• The Impact of Formation Conditions on Battery Performance

    In the manufacturing process of lithium-ion batteries, formation is a critical procedure. This article discusses the impact of formation conditions (e.g., formation current, formation voltage, formation temperature, and external pressure) on battery performance, including internal resistance, capacity, and cycle life. TOB NEW ENERGY provides battery formation machine of various specifications to meet the production needs of battery laboratory research and battery production lines.

    Formation refers to the initial charging process after electrolyte injection and rest, during which the solid electrolyte interphase (SEI) layer is formed. Variations in formation protocols result in slightly different SEI layers. The morphology of the SEI layer directly affects cell performance, such as rate capability, high-voltage stability, and particularly cycle life.

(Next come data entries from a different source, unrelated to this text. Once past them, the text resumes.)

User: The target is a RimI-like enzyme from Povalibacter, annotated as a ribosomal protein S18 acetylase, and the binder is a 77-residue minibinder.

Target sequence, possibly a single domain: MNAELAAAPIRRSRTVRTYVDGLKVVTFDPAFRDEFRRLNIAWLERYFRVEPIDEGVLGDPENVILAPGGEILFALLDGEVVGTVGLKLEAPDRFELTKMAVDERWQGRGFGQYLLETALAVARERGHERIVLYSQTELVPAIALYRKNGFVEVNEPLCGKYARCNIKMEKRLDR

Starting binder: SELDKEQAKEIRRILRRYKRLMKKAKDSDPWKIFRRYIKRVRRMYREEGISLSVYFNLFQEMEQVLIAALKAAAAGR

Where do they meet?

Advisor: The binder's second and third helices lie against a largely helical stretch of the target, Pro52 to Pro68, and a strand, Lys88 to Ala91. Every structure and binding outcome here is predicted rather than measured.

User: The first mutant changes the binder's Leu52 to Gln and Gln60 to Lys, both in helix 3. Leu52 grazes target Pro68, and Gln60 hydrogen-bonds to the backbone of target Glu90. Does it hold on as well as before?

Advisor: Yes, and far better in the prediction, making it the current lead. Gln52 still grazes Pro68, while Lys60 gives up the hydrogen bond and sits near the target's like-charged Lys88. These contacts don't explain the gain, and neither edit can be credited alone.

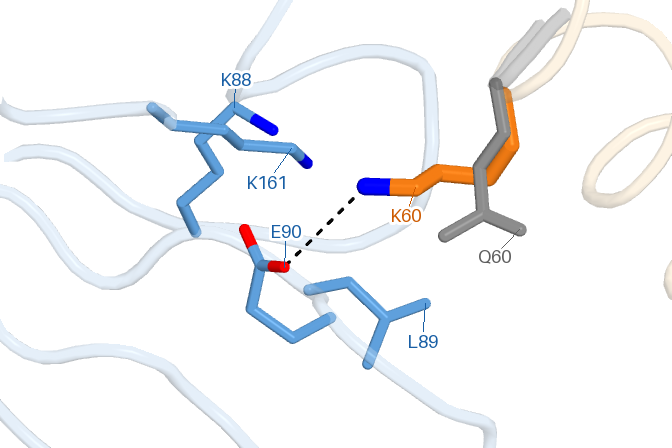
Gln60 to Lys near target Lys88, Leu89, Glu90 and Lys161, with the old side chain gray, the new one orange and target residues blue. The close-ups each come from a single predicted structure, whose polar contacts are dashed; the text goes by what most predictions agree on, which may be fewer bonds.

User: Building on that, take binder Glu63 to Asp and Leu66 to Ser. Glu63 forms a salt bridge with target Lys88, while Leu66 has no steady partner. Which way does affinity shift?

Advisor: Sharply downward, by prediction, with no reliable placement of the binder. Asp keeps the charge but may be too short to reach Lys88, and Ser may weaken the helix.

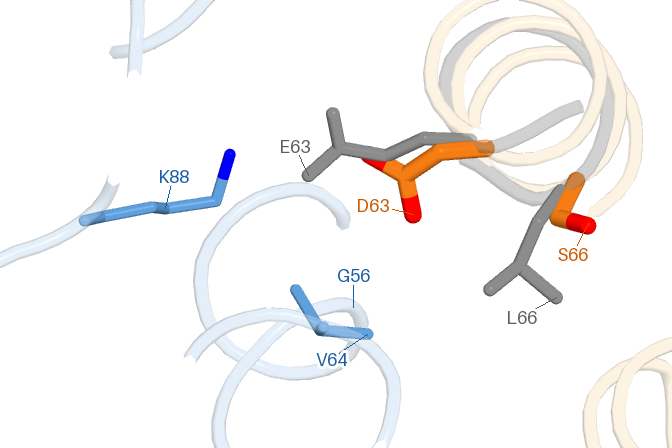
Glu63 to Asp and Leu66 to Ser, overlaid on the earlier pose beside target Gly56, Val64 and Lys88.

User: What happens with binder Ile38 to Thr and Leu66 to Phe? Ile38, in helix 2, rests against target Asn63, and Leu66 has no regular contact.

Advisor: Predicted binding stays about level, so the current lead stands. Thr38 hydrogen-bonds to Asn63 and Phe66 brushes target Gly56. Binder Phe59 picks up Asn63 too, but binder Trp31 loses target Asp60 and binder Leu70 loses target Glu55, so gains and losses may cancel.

    Below is a detailed analysis of how formation conditions influence cell performance:


    1. Formation Current

    Studies show that lower current densities facilitate the formation of a robust SEI layer. The SEI formation involves two stages: nucleation and growth. High current densities accelerate nucleation, leading to a porous SEI structure with poor adhesion to the anode surface. Conversely, low current densities slow nucleation, producing a denser SEI layer. However, a porous SEI can better infiltrate the electrolyte, resulting in higher ionic conductivity compared to SEI formed under low current densities.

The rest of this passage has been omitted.